'The Cloverfield Paradox' is the Franchise's First Disappointment
While the Cloverfield space station orbits a planet on the brink of war, scientists test a device to solve an energy crisis, and end up face-to-face with a dark alternate-reality. Now, this film is kind of unprecedented in the way it was marketed. The film was announced around a year ago, constantly shuffling release dates with rumors surfacing in early January that Paramount was going to sell the film to Netflix. Come Super Bowl Sunday, lo and behold Netflix announced that we’d be able to watch the film as soon as the game ends. Unfortunately, they chose this strategy for one reason: this movie is not good.
Compared to the original Cloverfield and 2016’s 10 Cloverfield Lane, this movie is incredibly disappointing. There are endless plot holes, lack of explanation for so many aspects of the film, and probably the most inconsistent and jarring tone shifts I’ve seen in a long time. One moment a crew member is dangerously hurt and in desperate need of medical assistance, the next a sentient hand is somehow propelling the plot forward. It’s a movie chock full of ideas and tones but never really makes a decision about what it really wants to be.

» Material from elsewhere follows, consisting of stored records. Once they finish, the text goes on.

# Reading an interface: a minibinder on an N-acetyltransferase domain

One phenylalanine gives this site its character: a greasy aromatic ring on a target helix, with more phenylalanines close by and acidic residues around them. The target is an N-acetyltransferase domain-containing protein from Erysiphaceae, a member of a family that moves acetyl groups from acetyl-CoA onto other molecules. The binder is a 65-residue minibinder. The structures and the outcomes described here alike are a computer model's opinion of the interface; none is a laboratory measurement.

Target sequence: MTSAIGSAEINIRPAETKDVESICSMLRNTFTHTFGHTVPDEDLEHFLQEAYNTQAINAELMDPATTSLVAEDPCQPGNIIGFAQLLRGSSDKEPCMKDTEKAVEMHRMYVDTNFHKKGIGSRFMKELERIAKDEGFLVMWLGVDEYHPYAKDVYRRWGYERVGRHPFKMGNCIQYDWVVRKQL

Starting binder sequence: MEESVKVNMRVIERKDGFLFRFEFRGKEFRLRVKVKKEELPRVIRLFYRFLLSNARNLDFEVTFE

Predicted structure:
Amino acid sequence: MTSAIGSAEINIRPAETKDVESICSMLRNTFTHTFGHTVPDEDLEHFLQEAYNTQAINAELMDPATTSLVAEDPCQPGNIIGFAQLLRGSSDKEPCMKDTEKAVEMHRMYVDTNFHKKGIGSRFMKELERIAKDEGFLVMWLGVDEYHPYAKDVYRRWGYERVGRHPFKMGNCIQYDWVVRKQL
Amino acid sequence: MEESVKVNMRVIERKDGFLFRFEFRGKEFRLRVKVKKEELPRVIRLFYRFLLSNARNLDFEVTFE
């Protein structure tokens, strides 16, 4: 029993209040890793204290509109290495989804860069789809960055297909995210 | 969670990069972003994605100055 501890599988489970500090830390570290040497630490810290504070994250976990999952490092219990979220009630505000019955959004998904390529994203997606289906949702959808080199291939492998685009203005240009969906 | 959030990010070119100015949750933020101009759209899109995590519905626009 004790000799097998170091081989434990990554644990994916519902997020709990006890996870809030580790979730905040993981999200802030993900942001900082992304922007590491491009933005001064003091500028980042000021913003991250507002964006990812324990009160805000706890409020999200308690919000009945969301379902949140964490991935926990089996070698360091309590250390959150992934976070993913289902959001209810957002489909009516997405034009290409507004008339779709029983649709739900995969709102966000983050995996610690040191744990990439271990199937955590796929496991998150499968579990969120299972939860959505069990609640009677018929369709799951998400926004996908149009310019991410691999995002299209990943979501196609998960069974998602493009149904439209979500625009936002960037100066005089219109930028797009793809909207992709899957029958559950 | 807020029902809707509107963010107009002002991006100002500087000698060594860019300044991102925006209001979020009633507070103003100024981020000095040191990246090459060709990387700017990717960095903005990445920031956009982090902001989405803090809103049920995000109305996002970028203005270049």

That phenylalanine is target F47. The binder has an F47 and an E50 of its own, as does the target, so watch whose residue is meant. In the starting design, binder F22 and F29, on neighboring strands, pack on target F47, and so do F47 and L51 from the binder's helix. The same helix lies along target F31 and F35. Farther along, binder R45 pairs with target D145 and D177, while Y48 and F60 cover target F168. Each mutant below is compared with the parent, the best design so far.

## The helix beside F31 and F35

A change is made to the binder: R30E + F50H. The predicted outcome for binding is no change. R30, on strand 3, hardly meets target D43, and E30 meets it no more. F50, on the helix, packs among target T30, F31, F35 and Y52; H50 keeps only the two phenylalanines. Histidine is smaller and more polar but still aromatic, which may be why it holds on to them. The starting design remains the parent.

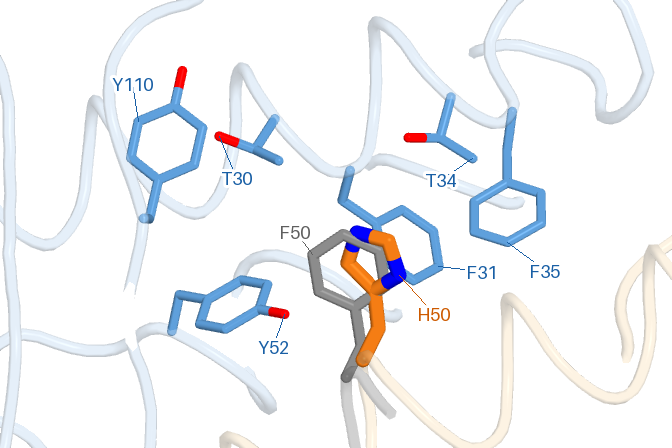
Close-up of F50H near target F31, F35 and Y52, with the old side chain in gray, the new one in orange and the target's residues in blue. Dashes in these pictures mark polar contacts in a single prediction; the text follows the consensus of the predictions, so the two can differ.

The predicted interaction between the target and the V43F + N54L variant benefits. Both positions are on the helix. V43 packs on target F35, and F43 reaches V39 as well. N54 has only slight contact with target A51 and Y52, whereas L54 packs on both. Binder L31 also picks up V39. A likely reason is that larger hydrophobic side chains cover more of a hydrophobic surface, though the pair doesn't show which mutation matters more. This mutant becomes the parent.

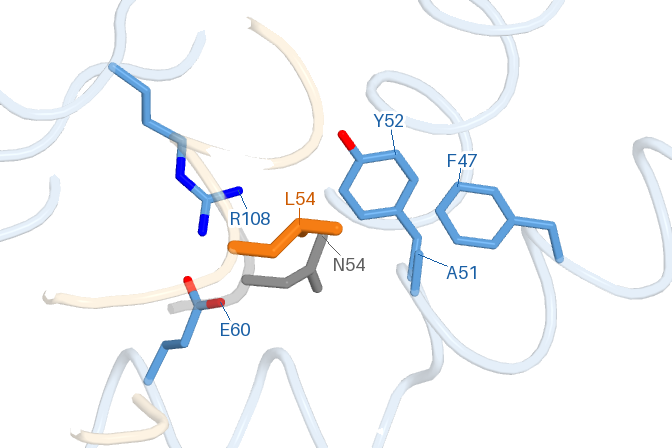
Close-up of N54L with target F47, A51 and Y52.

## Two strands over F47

Despite my dragging on it, I did find enjoyment in the film. The cast is great (though they deserve better) and it was fun watching it and trying to figure out where it was going and how to connect it to the Cloverfield universe. The premise has a ton of potential, but the film’s identity crisis holds it back from being as good as it could’ve been. Overall, it was an enjoyable watch, especially as a Netflix film, and I would give it 3 out of 5 stars.